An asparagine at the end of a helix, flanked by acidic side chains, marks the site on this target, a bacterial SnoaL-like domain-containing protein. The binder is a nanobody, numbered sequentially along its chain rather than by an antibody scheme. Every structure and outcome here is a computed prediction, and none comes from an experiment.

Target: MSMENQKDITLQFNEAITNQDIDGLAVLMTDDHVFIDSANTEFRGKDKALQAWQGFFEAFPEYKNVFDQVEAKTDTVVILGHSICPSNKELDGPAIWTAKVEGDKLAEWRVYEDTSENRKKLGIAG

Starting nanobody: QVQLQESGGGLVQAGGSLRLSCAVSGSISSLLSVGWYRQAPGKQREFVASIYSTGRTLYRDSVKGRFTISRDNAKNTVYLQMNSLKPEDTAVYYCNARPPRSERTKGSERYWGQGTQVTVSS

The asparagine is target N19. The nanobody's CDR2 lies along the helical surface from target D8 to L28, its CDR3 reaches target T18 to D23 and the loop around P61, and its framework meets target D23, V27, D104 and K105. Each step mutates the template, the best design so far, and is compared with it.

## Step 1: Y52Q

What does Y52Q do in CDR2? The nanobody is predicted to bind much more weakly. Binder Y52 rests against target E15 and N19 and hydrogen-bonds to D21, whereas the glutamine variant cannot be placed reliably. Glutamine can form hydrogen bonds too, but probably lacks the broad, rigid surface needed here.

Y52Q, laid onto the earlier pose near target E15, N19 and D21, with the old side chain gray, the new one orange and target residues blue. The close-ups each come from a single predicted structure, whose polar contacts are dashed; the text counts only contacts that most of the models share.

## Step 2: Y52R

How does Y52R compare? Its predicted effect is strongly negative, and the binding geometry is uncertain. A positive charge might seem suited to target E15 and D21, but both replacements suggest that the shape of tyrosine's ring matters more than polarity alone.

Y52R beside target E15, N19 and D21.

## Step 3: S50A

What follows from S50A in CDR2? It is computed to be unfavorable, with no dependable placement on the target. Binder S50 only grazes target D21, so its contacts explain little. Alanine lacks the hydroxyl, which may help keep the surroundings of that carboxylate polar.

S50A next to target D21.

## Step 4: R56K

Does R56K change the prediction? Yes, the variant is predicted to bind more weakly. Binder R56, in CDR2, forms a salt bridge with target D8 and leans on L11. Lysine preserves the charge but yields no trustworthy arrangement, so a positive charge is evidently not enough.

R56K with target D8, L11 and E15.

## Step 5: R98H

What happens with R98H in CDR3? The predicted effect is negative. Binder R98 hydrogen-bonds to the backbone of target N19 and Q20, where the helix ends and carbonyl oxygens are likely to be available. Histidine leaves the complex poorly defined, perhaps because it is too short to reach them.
########
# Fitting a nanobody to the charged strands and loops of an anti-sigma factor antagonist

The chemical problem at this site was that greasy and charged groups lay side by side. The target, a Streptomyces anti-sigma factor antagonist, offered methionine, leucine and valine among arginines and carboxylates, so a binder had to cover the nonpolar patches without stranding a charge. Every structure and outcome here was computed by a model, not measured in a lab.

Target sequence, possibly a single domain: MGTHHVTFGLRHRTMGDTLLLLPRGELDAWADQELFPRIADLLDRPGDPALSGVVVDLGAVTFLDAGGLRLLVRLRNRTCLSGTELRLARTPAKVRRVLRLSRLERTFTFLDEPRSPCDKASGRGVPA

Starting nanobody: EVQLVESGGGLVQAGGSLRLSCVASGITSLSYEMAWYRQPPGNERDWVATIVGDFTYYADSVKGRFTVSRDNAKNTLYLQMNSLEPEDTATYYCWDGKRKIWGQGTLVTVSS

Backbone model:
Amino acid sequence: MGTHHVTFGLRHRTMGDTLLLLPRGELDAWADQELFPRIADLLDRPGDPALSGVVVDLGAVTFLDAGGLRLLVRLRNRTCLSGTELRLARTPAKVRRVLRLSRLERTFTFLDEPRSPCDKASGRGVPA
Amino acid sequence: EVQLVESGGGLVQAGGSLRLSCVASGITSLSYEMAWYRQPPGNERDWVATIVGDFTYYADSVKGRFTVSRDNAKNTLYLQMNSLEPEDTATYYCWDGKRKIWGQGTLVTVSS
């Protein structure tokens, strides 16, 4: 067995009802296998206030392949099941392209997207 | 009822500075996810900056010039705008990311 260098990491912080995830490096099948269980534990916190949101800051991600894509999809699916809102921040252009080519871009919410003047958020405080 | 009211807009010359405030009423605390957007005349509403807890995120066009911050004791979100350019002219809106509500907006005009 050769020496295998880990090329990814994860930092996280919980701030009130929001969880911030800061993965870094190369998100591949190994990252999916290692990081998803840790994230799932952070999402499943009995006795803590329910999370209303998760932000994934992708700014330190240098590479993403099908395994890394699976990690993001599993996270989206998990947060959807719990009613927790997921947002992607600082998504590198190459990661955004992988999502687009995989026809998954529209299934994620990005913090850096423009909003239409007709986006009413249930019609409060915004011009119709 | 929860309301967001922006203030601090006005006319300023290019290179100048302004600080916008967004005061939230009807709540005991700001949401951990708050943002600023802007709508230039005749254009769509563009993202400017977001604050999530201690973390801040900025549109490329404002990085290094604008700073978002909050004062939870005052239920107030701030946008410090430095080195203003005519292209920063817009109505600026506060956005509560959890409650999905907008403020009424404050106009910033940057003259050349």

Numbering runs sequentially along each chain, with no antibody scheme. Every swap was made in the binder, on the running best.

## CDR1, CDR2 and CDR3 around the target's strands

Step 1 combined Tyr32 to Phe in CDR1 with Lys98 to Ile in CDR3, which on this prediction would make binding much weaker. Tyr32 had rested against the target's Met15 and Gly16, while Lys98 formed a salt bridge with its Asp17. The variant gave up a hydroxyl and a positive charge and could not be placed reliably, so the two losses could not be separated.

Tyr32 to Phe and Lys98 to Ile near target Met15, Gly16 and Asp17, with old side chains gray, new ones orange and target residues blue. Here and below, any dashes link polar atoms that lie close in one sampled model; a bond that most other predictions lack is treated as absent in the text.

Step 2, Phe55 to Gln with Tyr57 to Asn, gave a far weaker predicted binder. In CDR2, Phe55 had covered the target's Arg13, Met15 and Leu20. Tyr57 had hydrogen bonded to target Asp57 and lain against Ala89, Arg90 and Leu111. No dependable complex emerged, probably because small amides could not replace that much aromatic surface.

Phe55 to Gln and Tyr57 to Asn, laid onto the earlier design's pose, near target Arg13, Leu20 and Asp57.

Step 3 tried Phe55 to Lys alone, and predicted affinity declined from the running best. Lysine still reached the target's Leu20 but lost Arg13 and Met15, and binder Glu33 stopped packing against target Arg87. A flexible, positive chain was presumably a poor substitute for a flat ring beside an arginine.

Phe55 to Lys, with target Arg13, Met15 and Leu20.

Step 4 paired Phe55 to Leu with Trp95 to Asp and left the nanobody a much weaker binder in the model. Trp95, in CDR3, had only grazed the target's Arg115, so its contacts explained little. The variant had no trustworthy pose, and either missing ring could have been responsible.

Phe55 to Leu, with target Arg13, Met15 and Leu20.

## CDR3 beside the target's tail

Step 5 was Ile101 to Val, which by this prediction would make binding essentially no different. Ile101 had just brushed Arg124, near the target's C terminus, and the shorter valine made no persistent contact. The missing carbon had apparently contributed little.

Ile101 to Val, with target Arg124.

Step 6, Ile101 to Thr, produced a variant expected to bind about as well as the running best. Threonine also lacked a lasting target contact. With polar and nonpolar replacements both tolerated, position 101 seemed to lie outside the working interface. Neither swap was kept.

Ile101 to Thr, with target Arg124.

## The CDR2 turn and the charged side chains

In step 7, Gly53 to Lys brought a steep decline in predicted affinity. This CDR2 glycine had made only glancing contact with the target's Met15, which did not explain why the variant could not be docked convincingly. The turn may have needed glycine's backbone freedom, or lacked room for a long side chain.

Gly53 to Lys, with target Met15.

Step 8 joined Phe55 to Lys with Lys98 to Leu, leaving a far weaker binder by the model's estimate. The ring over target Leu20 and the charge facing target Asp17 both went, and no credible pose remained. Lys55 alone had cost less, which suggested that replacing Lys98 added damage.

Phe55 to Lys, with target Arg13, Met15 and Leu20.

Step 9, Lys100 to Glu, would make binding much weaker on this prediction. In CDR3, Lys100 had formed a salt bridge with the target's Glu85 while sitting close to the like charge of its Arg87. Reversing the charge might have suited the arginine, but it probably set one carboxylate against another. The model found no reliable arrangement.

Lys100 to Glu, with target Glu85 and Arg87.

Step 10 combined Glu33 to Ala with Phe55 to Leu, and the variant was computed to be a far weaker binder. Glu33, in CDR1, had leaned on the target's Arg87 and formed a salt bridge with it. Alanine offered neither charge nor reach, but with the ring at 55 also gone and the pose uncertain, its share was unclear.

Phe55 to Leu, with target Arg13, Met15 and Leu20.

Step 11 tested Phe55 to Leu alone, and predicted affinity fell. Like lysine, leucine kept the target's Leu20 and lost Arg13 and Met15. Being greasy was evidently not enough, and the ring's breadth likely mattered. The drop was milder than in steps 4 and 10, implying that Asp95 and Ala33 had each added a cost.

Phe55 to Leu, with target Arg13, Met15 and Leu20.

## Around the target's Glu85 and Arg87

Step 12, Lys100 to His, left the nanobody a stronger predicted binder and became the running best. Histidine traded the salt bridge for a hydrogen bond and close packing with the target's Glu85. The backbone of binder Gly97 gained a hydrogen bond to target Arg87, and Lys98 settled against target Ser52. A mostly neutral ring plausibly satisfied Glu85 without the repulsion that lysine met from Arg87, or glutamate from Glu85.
########
- YOUR TASK:
Which of the lines in the material above contain "computed"? Copy each one out.

- ANSWER BOX:
An asparagine at the end of a helix, flanked by acidic side chains, marks the site on this target, a bacterial SnoaL-like domain-containing protein. The binder is a nanobody, numbered sequentially along its chain rather than by an antibody scheme. Every structure and outcome here is a computed prediction, and none comes from an experiment.
What follows from S50A in CDR2? It is computed to be unfavorable, with no dependable placement on the target. Binder S50 only grazes target D21, so its contacts explain little. Alanine lacks the hydroxyl, which may help keep the surroundings of that carboxylate polar.
The chemical problem at this site was that greasy and charged groups lay side by side. The target, a Streptomyces anti-sigma factor antagonist, offered methionine, leucine and valine among arginines and carboxylates, so a binder had to cover the nonpolar patches without stranding a charge. Every structure and outcome here was computed by a model, not measured in a lab.
Step 10 combined Glu33 to Ala with Phe55 to Leu, and the variant was computed to be a far weaker binder. Glu33, in CDR1, had leaned on the target's Arg87 and formed a salt bridge with it. Alanine offered neither charge nor reach, but with the ring at 55 also gone and the pose uncertain, its share was unclear.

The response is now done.